Air Canada revenue up 8% – financial highlights for three months ended 31-Mar-2012:

  • Operating revenue: CAD2962 million (USD2956 million), +7.6% year-on-year;
  • Operating costs: CAD3055 million (USD3049 million), +8.4%;
    • Fuel: CAD889 million (USD887 million), +19.8%;
    • Labour: CAD536 million (USD534.9 million), +5.9%;
  • Operating profit (loss): (CAD93 million) (USD92.8 million), compared to a loss of CAD66 million (USD65.9 million) in p-c-p;
  • Net profit (loss): (CAD211 million) (USD210.6 million), compared to a loss of CAD19 million (USD19.0 million) in p-c-p;
  • Passenger traffic (RPMs): +4.8%;
  • Passenger load factor: 79.2%, +1.3 ppt;
  • Passenger yield: CAD 19.2 cents, (USD 19.16 cents), +3.3%;
  • Passenger revenue per ASM: CAD 15.2 cents (USD 15.17 cents), +5.0%;
  • Operating revenue per ASM: CAD 18.1 cents (USD 18.06 cents), +4.4%;
  • Operating costs per ASM: CAD 18.7 cents (USD 18.66 cents), +5.2%;
  • Cost per ASM excl fuel and cost of ground packages at Air Canada Vacations: CAD 12.3 cents (USD 12.28 cents), +1.0%;
  • Fleet: 330 aircraft, +0.6%;
  • Average aircraft flight length: 892 miles, +0.2%;
  • Total assets: CAD9556 million (USD9537 million), -0.8% when compared to period ended 31-Dec-2011;
  • Cash and cash equivalents: CAD774 million (USD772.5 million), -8.7% when compared to period ended 31-Dec-2011;
  • Total liabilities: CAD13,721 million (USD13,694 million), +0.6% when compared to period ended 31-Dec-2011;
  • 2Q2012 forecast:
    • Capacity (ASMs): stable to +1.0% year-on-year;
    • Cost per ASM excl fuel and cost of ground packages at Air Canada Vacations: +4.0% to +5.0%;
  • FY2012 forecast:
    • Capacity: stable to +1.5%;
    • Cost per ASM excl fuel and cost of ground packages at Air Canada Vacations: +0.5% to +1.5%. [more – original PR]

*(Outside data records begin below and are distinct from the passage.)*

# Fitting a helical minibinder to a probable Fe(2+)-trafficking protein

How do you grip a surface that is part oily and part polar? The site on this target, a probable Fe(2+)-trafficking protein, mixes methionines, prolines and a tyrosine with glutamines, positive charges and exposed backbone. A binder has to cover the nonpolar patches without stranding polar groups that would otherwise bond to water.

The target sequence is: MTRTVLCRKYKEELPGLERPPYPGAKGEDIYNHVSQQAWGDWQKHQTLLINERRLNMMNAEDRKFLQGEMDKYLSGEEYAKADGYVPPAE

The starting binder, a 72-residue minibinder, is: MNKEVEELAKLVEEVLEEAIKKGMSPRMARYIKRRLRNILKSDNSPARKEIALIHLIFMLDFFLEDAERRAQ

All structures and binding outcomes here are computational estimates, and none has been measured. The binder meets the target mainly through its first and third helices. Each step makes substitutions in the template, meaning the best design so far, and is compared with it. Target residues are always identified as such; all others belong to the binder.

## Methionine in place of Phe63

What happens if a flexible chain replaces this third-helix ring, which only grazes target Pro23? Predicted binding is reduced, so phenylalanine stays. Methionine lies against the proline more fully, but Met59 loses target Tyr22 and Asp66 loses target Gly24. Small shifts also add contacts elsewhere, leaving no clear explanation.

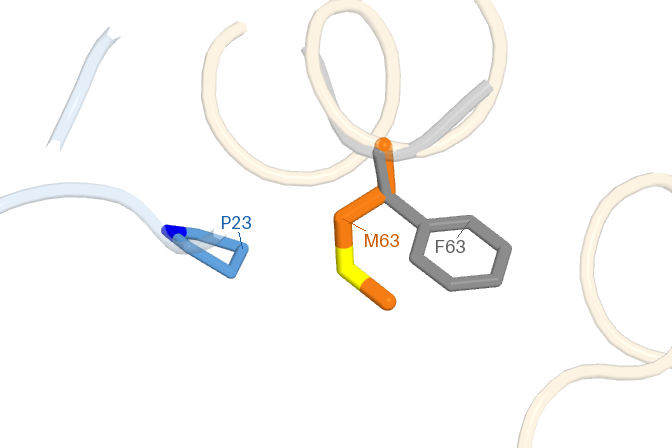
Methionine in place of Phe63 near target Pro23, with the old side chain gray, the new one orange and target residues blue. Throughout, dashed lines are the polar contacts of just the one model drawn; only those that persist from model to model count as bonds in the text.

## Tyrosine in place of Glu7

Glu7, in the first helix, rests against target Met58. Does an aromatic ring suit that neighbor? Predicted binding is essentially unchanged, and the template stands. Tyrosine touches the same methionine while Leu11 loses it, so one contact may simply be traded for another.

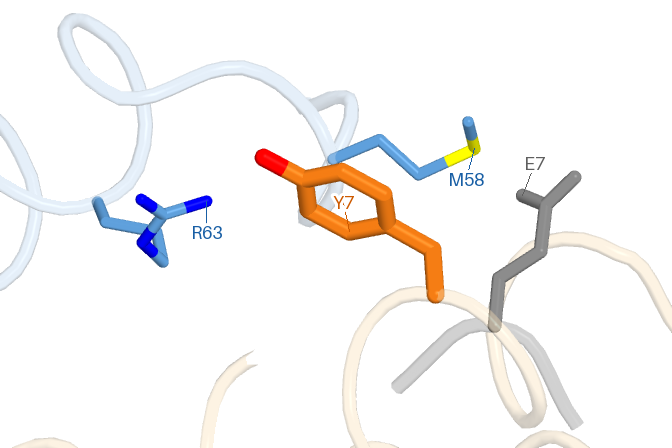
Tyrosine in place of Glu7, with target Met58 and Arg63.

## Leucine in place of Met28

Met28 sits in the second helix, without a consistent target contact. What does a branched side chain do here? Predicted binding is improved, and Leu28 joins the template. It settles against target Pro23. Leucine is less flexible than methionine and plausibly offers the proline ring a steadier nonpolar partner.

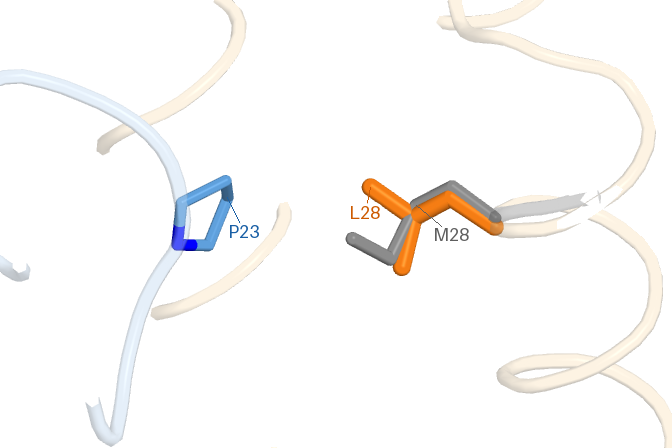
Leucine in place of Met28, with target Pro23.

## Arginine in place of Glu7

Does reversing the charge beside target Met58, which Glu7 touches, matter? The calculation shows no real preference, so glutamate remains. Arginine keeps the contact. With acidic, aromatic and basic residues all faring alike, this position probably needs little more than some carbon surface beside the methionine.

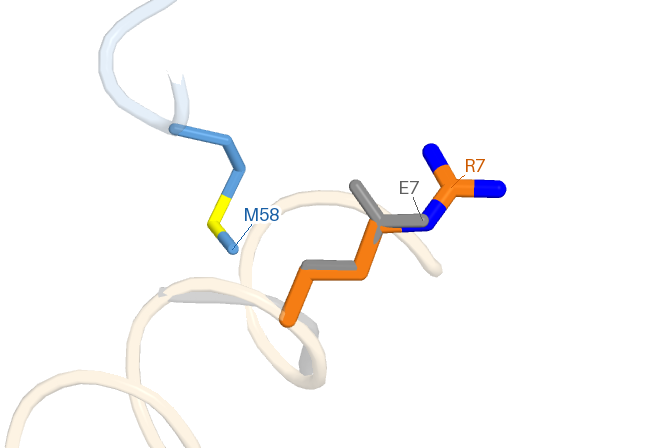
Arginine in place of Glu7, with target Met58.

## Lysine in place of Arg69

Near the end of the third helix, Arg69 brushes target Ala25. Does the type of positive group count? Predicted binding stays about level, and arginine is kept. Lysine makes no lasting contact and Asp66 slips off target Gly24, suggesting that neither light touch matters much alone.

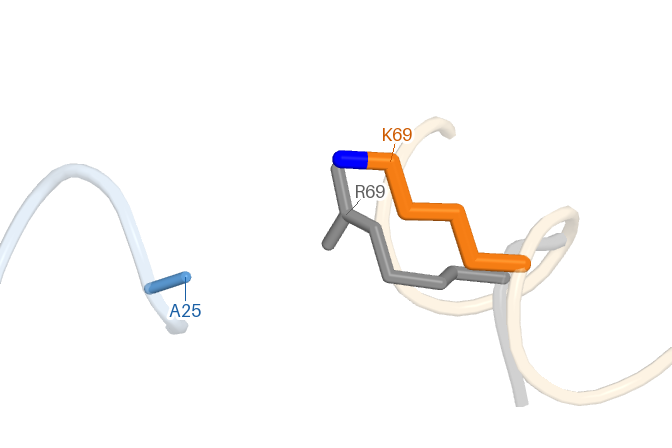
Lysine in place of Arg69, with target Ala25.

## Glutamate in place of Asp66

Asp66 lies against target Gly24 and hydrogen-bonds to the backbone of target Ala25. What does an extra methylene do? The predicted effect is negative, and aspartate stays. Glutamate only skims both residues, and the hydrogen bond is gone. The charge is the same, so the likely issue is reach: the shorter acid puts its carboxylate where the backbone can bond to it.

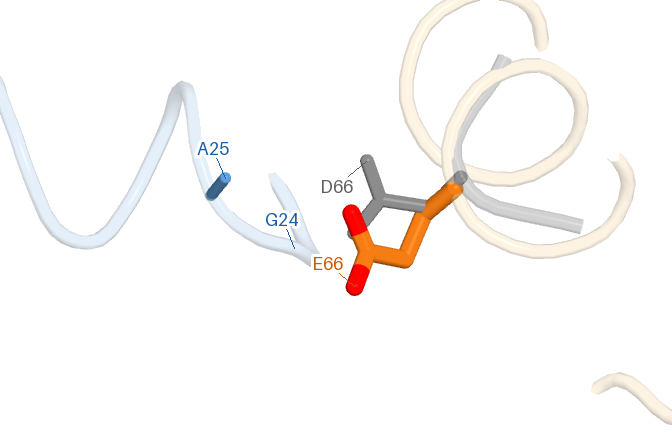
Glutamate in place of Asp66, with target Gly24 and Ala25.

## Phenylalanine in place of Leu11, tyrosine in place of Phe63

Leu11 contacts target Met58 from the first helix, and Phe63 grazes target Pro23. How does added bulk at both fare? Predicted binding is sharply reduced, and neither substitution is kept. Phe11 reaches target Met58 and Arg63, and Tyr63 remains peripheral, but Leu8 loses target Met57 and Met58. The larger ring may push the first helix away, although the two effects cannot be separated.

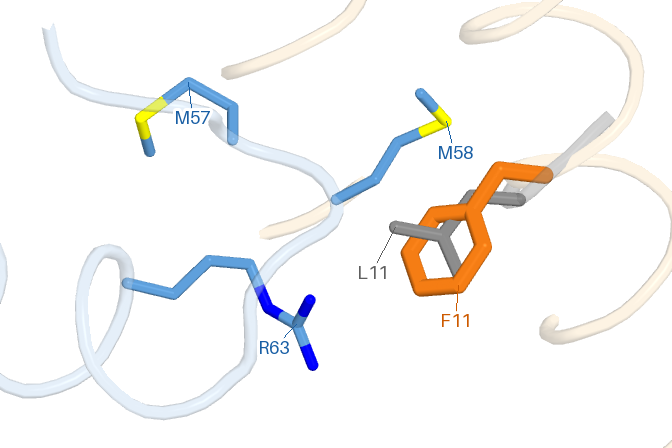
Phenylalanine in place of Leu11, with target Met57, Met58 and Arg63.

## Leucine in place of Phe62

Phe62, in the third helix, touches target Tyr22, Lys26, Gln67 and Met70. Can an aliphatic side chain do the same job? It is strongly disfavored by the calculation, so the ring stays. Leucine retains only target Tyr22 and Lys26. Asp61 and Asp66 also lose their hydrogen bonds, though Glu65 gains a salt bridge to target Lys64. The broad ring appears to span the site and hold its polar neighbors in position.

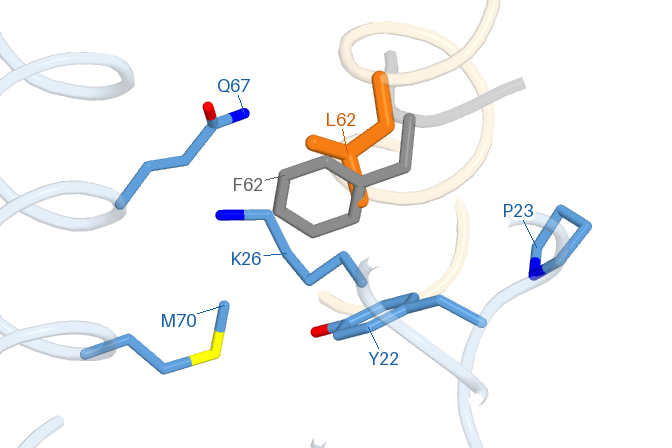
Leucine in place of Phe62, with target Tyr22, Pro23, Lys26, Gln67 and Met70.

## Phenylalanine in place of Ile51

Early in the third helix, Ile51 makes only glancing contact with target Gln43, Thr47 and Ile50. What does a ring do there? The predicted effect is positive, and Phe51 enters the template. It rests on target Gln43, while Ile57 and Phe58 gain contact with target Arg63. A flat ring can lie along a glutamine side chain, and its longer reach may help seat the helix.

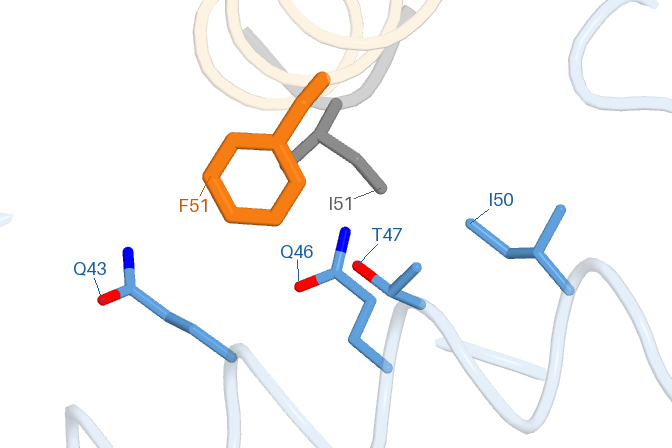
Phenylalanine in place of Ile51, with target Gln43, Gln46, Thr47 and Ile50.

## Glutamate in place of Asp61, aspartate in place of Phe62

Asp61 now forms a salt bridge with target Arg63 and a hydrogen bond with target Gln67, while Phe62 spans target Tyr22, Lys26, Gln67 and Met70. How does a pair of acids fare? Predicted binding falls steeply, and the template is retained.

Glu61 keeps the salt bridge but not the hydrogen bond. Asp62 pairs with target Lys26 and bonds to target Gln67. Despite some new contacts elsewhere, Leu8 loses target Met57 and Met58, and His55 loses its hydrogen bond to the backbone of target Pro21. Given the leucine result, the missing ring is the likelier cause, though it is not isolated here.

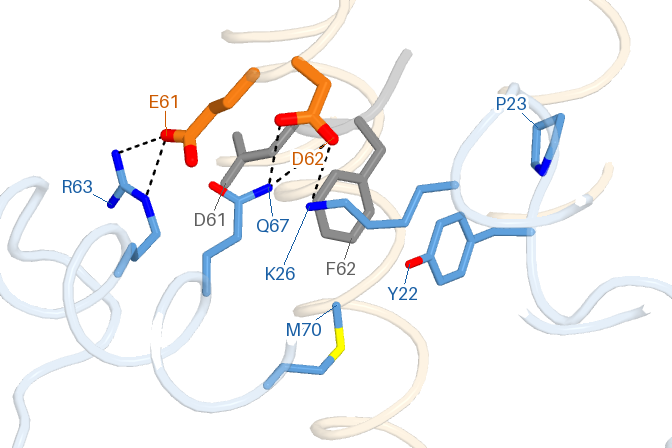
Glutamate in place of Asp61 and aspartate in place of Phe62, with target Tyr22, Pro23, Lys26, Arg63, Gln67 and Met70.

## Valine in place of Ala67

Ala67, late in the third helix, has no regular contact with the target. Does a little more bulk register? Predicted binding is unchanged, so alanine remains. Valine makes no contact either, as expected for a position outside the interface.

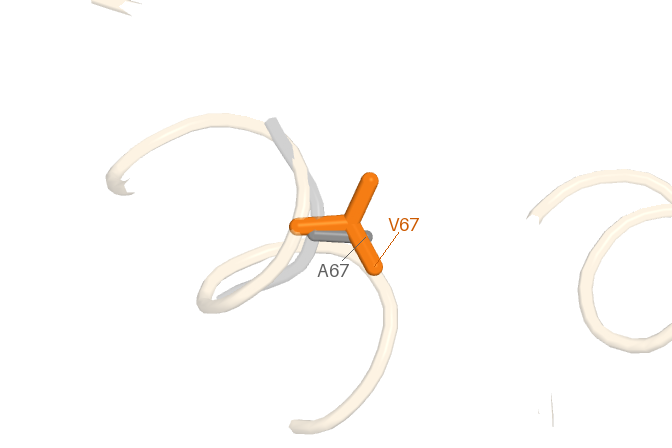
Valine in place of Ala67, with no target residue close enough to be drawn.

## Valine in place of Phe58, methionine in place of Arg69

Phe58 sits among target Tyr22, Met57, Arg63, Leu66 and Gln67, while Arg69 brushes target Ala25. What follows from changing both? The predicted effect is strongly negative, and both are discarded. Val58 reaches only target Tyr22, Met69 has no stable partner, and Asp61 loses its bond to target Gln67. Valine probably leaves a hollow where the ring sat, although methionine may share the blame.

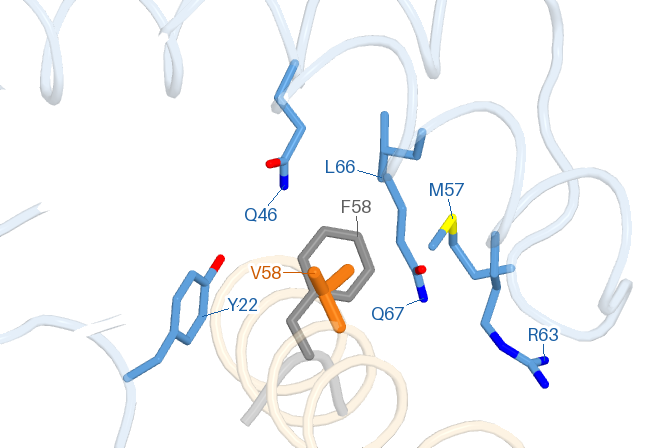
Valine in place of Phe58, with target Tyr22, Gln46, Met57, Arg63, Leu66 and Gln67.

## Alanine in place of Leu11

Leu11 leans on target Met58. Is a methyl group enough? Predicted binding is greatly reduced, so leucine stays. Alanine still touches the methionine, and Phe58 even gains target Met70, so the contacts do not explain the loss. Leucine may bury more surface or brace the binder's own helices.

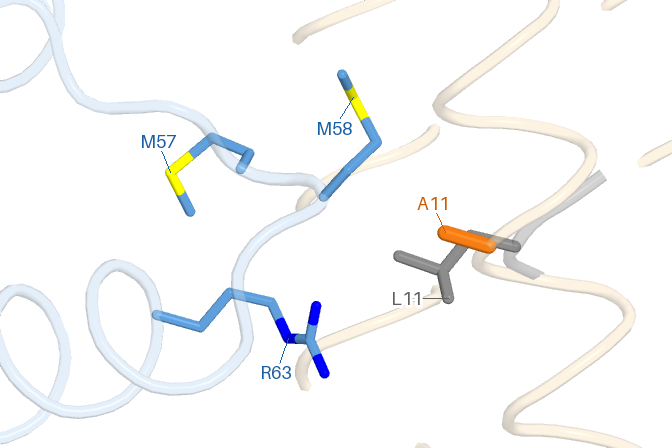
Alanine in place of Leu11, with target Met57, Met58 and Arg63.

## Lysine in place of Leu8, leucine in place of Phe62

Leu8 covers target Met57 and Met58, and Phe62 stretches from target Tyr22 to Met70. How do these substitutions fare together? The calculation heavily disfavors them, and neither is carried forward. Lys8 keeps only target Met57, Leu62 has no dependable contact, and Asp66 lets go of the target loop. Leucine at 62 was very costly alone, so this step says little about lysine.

*Based on the average conversion rate at USD1 = CAD1.002 for the period

Air Canada: “The quarter was marked by a challenging environment, with persistently high fuel prices and volatility which resulted in a significant increase in fuel expense of CAD147 million, or 20%, from the previous year’s quarter. In addition, our operations were disrupted by job action by a number of unionised employees, which resulted in a decline in bookings for travel originating in Canada in the immediate aftermath of these incidents. Since then, we have seen an improvement in advance booking trends. We remained focused on maintaining strong liquidity levels and the on-going implementation of cost reduction initiatives, primarily through improved business processes,” Calin Rovinescu, president and CEO. Source: Air Canada, 04-May-2012.